Angell is a senior editor and a staff writer at The New Yorker, to which he has contributed since 1944. Since 1962, he has written more than a hundred Sporting Scene pieces for the magazine, mostly on baseball but also on tennis, hockey, football, rowing, and horse racing. His baseball books include “The Summer Game,” “Five Seasons,” “Late Innings,” “Season Ticket,” “Once More Around the Park,” “A Pitcher’s Story,” and “Game Time.” His writing has appeared in many anthologies, including “The Best American Sports Writing,” “The Best American Short Stories,” “The Best American Essays,” and “The Best American Magazine Writing.” His work has also been collected in nine of his own books, among them “The Stone Arbor and Other Stories,” “A Day in the Life of Roger Angell,” “Let Me Finish,” and “This Old Man: All in Pieces.” “Nothing but You: Love Stories from The New Yorker” is an anthology of fiction selected by him.
Mitchell S. Jackson receives the 2021 Jenkins Medal for Best Sportswriting award, a citation for Twelve Minutes and a Life: Ahmaud Arbery went out for a jog and was gunned down in the street. How running fails Black America, published by Runner’s World. In the piece, Jackson recounts the circumstances that led to Arbery’s murder and its stinging cultural legacy as Arbery, a 25-year old Black man, was pursued by armed white men and fatally shot while jogging in Glynn County, Georgia. Jackson’s piece also won the 2021 Pulitzer Prize in Feature Writing and the 2021 National Magazine Award in Feature Writing.
Hall of Fame running back Earl Campbell, a graduate of the Moody College of Communication, was named the Jenkins Medal Legend award winner.
Where Are They Now: Recent Moody Graduates
Kevin Robbins, CSCM Associate Director and Professor in the School of Journalism and Media, led a roundtable discussion with five recent graduates of the Moody College of Communication who are working in various capacity in sports journalism and sports media. Participants include:
- Andres Farrera, Stan Richards School of Advertising & Public Relations (2019), Corporate Account Executive, St. Louis FC
- Rachel Goodman, School of Journalism and Media (2016), Associate Producer, NBC Sports
- Shivam Patel, Department of Communication Studies (2019), Founder and Host, Patel Pick and Roll Sports, Media and Promotions
- Christine Taylor, Department of Radio-TV-Film (2020), Production Assistant, CBS Sports
- Jeremy Thomas, School of Journalism and Media (2015), Multimedia Journalist, KTRE-TV
The Frank Deford Lecture in Sports Journalism
The Center for Sports Communication and Media hosts the Frank Deford Lecture in Sports Journalism every April on the UT-Austin campus to hear leading professionals address the pressing cultural issues of the day. Named after the iconic journalist who left substantial bodies of work in print, radio and television at the time of his death in 2017, the Deford Lecture offers Moody College students access to the leading sports journalists of the day.

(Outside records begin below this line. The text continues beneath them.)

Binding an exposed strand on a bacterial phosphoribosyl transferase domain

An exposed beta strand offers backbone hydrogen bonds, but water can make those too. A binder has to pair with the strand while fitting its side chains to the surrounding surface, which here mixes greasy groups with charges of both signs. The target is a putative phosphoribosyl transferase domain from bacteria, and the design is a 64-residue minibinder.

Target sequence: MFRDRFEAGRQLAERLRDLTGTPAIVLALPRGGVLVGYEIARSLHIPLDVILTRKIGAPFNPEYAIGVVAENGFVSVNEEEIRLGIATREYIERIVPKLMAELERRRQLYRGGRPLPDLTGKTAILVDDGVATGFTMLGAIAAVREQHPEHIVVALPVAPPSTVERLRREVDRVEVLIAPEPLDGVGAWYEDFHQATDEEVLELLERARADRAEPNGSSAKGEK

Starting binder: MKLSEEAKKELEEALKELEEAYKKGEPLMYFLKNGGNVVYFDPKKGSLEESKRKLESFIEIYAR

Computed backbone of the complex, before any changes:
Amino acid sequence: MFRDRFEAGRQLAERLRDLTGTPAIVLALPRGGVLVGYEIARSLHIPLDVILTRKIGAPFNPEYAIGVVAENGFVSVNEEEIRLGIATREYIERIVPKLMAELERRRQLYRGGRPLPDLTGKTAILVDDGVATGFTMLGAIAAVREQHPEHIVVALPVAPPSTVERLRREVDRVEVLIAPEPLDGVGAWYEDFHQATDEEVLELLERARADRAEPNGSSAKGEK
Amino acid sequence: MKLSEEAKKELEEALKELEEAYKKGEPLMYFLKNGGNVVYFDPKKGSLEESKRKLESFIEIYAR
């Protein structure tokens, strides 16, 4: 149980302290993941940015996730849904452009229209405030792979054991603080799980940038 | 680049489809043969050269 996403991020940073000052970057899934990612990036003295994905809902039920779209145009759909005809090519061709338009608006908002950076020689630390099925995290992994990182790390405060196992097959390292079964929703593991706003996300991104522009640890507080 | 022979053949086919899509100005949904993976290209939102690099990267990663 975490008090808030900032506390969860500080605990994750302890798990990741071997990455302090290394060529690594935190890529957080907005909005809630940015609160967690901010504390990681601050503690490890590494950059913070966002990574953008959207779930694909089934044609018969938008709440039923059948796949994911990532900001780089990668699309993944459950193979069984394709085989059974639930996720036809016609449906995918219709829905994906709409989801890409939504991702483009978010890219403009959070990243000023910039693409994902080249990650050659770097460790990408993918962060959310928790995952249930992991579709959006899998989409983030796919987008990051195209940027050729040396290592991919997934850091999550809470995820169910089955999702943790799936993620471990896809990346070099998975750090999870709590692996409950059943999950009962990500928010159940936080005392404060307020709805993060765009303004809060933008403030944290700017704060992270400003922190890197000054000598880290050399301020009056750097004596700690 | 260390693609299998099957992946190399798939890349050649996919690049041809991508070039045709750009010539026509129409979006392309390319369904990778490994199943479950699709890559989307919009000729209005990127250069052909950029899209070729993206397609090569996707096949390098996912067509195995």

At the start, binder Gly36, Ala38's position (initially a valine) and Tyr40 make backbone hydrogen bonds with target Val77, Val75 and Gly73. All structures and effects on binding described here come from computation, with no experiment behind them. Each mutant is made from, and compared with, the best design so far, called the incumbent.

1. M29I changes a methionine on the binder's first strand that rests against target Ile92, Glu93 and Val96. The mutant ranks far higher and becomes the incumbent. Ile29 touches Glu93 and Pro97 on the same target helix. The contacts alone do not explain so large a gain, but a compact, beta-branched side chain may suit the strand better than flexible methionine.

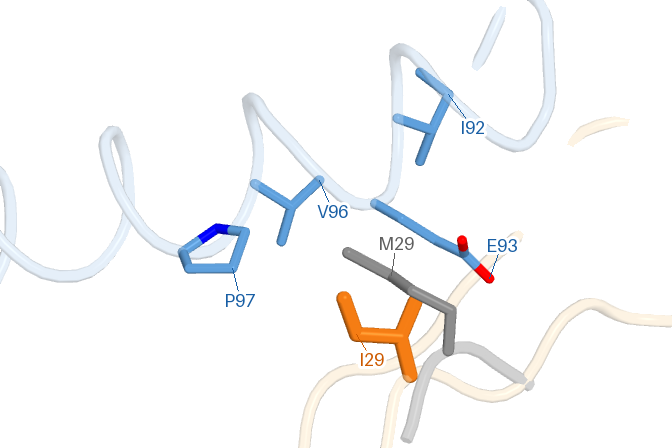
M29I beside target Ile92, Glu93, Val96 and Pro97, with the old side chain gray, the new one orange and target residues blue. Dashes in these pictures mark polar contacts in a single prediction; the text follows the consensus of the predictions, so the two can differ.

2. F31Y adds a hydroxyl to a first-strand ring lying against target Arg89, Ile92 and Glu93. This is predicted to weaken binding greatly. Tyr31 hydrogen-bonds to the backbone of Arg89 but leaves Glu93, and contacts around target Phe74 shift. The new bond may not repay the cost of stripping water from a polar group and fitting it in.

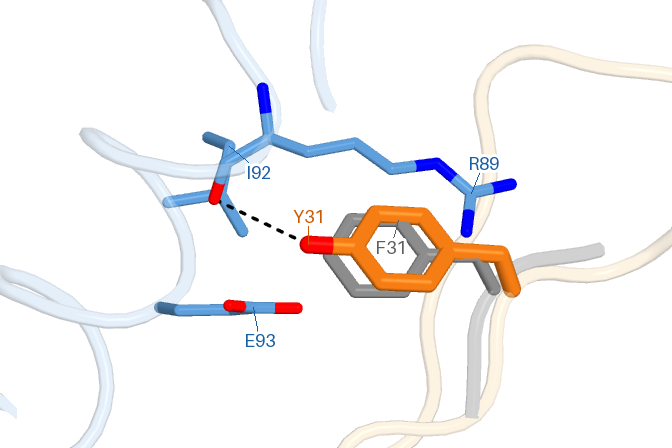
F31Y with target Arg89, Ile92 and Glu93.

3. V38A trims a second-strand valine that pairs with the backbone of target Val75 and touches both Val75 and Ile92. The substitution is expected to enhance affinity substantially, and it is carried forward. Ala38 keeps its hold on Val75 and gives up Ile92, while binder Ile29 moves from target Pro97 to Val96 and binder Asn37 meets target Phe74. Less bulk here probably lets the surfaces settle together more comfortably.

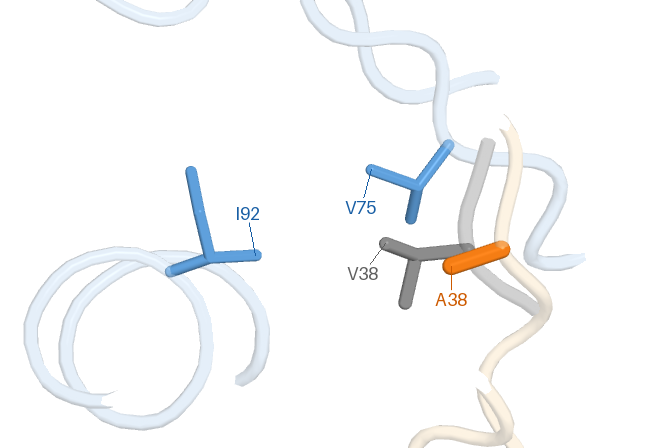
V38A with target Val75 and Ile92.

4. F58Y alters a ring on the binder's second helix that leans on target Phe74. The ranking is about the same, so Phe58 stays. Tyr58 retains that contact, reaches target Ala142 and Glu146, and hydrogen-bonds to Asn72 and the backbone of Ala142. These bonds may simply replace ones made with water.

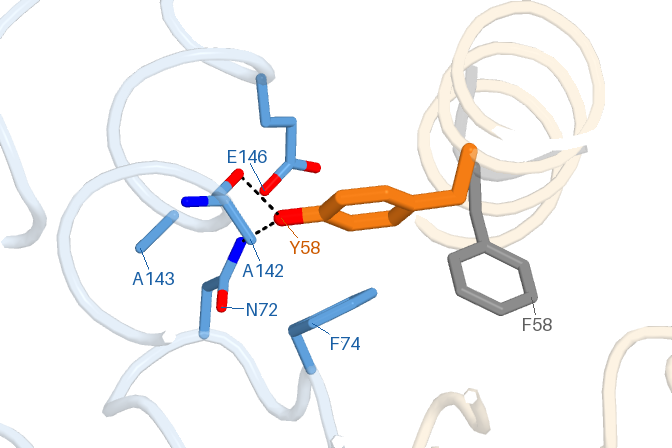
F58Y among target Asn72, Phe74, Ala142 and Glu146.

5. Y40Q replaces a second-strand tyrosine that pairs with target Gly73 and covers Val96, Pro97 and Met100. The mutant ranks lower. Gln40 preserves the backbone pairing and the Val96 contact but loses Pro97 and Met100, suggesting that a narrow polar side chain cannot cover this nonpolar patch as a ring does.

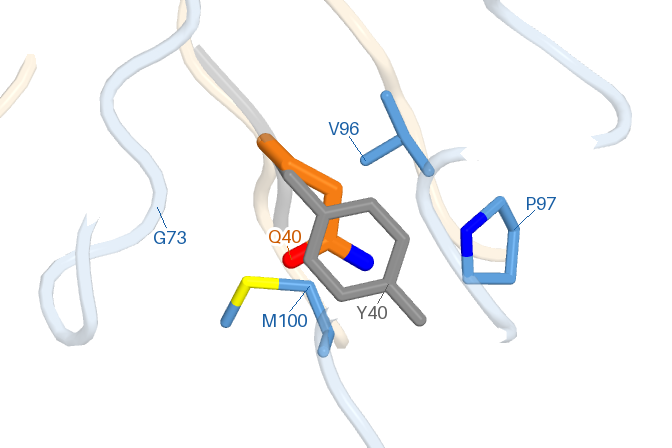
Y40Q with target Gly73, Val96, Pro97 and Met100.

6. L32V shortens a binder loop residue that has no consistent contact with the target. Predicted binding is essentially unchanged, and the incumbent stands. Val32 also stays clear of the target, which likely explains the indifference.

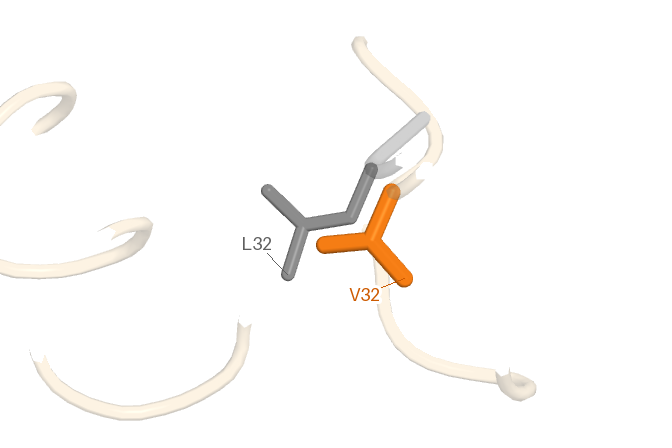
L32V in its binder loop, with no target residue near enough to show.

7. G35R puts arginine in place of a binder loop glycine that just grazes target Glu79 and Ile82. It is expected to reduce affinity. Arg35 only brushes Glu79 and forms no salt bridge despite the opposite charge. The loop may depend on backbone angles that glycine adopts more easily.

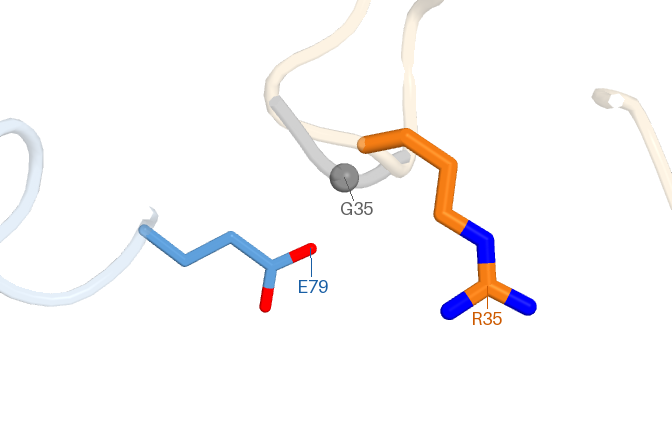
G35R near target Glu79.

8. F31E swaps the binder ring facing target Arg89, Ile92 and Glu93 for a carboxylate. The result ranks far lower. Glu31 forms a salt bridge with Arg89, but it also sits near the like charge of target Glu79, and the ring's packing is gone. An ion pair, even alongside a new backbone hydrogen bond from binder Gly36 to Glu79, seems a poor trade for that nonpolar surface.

The Dan Jenkins Medal for Excellence in Sportswriting
The Center for Sports Communication and Media hosts the Dan Jenkins Medal for Excellence in Sportswriting as a celebration of the craft and history of sportswriting. Named in honor of the legendary Texan and one of the most accomplished sportwriters of his generation, the Jenkins Medal is awarded annually at a dinner every fall.